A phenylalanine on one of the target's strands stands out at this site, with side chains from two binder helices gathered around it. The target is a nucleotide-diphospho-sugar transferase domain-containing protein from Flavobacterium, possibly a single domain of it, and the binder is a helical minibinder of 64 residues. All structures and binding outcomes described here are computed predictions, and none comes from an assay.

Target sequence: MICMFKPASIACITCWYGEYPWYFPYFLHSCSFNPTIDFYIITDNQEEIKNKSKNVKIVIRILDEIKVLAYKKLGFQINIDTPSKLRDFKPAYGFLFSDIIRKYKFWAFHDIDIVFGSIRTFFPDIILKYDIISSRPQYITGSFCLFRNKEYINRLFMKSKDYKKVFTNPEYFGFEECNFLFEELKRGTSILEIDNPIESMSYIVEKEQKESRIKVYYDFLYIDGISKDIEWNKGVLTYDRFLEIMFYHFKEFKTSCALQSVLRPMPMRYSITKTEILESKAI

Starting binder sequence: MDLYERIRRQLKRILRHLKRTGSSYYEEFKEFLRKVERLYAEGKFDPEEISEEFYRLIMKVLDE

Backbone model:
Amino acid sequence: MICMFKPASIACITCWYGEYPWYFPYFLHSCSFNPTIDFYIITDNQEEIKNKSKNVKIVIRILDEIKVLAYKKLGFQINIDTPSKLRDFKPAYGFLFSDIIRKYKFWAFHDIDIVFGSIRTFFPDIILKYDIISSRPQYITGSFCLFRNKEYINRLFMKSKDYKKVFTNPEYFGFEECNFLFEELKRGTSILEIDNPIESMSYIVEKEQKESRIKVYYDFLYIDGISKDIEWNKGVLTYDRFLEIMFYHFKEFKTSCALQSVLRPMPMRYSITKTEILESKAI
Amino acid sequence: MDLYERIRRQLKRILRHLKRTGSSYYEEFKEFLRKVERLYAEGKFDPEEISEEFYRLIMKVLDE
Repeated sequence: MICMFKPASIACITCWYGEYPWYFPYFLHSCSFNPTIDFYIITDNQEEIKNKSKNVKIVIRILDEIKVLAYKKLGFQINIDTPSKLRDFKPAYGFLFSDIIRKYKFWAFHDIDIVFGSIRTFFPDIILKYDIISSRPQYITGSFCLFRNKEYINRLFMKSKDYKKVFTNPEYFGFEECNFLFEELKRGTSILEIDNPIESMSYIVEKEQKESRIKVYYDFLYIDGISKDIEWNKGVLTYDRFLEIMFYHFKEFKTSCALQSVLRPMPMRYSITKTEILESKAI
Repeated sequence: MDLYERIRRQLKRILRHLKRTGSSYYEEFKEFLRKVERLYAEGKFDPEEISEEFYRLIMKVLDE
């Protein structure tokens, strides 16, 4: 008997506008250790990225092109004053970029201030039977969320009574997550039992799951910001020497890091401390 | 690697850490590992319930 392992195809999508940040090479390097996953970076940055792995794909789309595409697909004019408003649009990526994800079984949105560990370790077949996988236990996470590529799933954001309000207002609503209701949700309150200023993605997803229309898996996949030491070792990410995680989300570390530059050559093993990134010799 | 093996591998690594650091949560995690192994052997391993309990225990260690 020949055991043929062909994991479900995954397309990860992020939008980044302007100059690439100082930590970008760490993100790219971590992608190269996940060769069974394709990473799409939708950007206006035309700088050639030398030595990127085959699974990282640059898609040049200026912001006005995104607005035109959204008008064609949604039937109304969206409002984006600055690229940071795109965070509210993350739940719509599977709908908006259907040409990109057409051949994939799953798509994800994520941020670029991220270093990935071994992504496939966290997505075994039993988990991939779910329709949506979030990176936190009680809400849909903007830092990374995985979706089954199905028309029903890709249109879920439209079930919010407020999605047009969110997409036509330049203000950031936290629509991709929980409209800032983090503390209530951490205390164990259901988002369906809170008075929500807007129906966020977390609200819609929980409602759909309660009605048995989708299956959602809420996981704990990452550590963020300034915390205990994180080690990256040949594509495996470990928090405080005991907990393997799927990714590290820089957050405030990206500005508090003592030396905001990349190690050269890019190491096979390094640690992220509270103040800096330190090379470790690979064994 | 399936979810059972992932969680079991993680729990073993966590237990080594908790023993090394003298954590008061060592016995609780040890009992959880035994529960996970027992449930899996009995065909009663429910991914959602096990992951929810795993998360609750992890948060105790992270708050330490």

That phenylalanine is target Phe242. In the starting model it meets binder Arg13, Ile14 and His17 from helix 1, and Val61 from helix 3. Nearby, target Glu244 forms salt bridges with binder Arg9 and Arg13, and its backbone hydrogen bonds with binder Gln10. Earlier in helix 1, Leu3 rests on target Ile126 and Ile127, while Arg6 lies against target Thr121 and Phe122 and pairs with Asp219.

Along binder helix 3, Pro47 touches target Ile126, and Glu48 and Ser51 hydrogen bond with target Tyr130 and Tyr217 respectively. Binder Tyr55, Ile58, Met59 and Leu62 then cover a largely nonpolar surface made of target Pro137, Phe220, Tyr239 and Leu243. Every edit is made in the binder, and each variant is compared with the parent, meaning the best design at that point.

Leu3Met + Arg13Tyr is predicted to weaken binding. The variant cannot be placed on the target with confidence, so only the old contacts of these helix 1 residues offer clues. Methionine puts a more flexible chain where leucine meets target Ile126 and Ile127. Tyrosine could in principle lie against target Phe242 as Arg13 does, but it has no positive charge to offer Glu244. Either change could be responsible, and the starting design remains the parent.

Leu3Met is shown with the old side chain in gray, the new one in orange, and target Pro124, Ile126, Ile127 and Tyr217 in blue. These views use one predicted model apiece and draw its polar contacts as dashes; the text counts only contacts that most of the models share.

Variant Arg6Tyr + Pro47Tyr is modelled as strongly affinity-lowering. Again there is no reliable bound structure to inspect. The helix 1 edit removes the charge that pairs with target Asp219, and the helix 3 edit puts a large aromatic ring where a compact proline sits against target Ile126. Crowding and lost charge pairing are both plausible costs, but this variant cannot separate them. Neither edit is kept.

---------------

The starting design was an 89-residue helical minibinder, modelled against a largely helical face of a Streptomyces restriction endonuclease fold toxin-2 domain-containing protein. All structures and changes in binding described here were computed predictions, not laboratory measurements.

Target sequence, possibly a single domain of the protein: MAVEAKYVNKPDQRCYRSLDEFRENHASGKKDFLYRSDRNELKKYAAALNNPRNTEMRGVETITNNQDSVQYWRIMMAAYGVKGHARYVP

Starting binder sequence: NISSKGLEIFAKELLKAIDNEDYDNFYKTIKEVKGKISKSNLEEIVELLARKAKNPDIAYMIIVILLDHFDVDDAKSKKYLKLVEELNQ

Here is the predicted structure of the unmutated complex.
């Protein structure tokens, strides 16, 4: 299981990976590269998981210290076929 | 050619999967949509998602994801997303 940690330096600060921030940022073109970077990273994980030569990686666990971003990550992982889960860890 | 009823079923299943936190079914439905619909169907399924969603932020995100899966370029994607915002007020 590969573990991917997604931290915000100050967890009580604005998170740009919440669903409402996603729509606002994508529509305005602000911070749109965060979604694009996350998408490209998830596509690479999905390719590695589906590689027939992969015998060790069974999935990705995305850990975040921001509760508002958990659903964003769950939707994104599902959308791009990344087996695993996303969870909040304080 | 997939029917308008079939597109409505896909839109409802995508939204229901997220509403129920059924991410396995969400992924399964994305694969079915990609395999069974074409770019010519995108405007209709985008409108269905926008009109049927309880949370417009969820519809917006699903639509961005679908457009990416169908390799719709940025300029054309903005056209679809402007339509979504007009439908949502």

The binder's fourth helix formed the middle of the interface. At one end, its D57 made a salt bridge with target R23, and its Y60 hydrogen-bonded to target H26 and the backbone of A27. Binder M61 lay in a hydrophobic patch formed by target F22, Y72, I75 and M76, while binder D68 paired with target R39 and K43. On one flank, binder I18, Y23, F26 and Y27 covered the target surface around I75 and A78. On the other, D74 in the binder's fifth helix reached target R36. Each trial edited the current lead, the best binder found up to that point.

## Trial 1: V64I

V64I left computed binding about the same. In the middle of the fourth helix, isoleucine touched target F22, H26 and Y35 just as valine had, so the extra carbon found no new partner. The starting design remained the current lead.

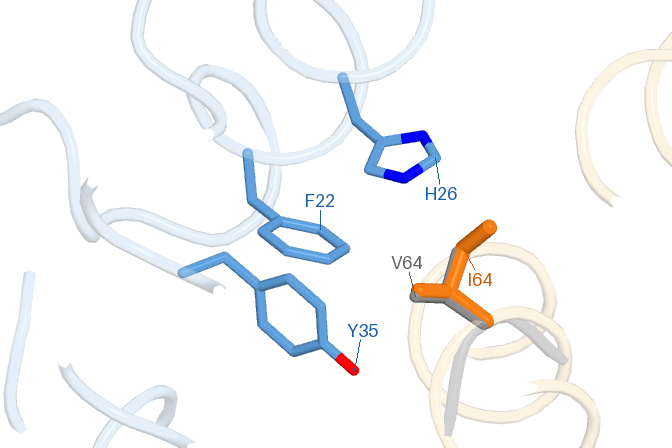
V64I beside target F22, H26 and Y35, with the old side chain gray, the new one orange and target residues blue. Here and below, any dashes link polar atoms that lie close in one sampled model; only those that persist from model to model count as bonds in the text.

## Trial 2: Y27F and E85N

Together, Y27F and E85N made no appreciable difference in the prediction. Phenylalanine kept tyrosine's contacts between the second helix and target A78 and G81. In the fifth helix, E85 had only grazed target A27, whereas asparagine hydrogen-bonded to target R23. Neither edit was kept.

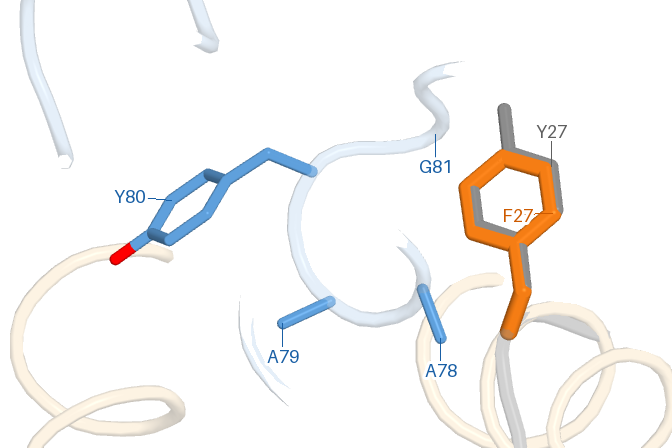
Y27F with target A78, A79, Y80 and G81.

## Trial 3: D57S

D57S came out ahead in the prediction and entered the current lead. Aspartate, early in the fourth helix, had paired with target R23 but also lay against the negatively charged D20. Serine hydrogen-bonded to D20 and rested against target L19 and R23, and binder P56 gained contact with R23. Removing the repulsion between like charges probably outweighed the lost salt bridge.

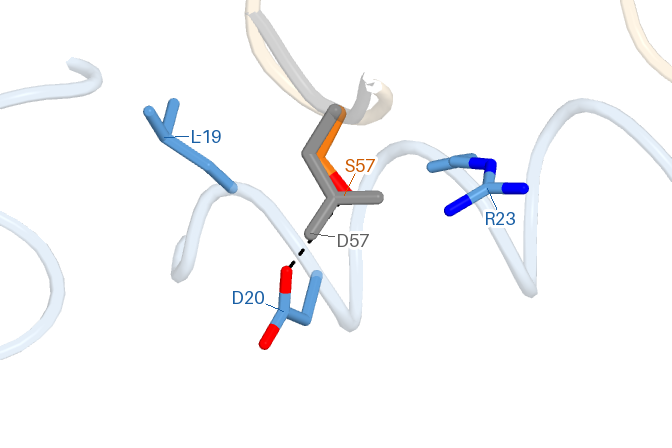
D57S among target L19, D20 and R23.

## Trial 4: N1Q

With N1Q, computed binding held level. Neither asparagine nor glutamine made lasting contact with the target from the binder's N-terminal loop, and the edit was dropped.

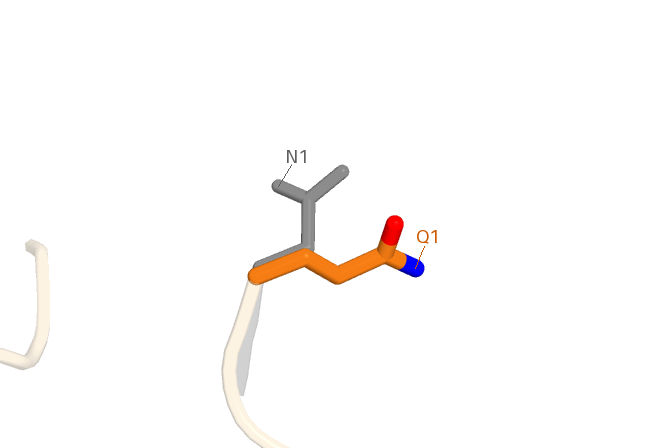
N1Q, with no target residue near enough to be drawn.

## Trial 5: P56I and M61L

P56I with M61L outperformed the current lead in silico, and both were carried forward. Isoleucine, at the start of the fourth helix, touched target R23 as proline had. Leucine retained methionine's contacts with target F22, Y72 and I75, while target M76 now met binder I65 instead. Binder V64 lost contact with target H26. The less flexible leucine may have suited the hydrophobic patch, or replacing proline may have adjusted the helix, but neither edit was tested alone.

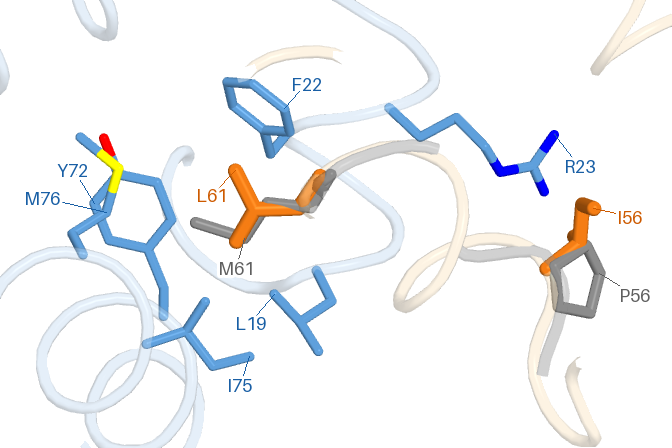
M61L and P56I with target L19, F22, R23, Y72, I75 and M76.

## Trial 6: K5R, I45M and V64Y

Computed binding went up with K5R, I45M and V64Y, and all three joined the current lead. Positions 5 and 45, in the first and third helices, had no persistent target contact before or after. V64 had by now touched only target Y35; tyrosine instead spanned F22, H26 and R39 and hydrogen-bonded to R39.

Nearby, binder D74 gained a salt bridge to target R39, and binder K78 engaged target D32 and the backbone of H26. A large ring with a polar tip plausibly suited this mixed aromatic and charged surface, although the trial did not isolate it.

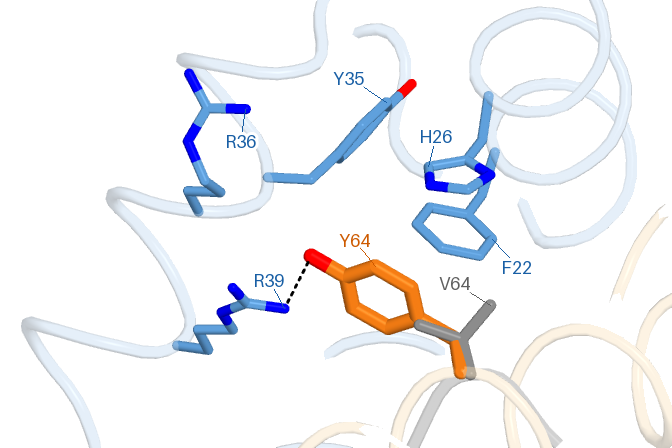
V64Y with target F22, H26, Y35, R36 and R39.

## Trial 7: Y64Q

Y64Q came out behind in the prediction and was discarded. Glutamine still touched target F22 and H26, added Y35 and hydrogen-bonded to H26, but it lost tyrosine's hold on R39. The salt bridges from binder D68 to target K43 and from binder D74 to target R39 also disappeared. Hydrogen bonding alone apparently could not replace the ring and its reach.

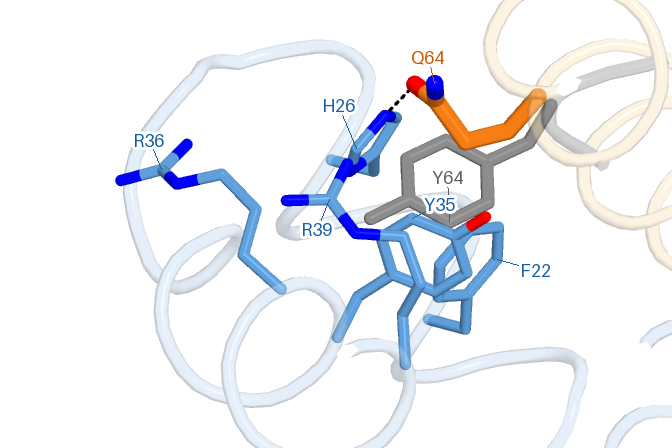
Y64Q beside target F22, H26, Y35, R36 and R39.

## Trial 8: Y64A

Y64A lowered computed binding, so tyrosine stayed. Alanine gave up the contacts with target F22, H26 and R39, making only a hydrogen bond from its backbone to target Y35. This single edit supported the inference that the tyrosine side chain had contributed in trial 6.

---------------

▸ **WHAT IS REQUIRED**: Output exactly those lines of the data above that run from the line with "M61L and P56I" up to and including the line with "Y64A lowered computed". No pictures go in.

▸ **RESPONSE BOX**:
M61L and P56I with target L19, F22, R23, Y72, I75 and M76.

## Trial 6: K5R, I45M and V64Y

Computed binding went up with K5R, I45M and V64Y, and all three joined the current lead. Positions 5 and 45, in the first and third helices, had no persistent target contact before or after. V64 had by now touched only target Y35; tyrosine instead spanned F22, H26 and R39 and hydrogen-bonded to R39.

Nearby, binder D74 gained a salt bridge to target R39, and binder K78 engaged target D32 and the backbone of H26. A large ring with a polar tip plausibly suited this mixed aromatic and charged surface, although the trial did not isolate it.

V64Y with target F22, H26, Y35, R36 and R39.

## Trial 7: Y64Q

Y64Q came out behind in the prediction and was discarded. Glutamine still touched target F22 and H26, added Y35 and hydrogen-bonded to H26, but it lost tyrosine's hold on R39. The salt bridges from binder D68 to target K43 and from binder D74 to target R39 also disappeared. Hydrogen bonding alone apparently could not replace the ring and its reach.

Y64Q beside target F22, H26, Y35, R36 and R39.

## Trial 8: Y64A

Y64A lowered computed binding, so tyrosine stayed. Alanine gave up the contacts with target F22, H26 and R39, making only a hydrogen bond from its backbone to target Y35. This single edit supported the inference that the tyrosine side chain had contributed in trial 6.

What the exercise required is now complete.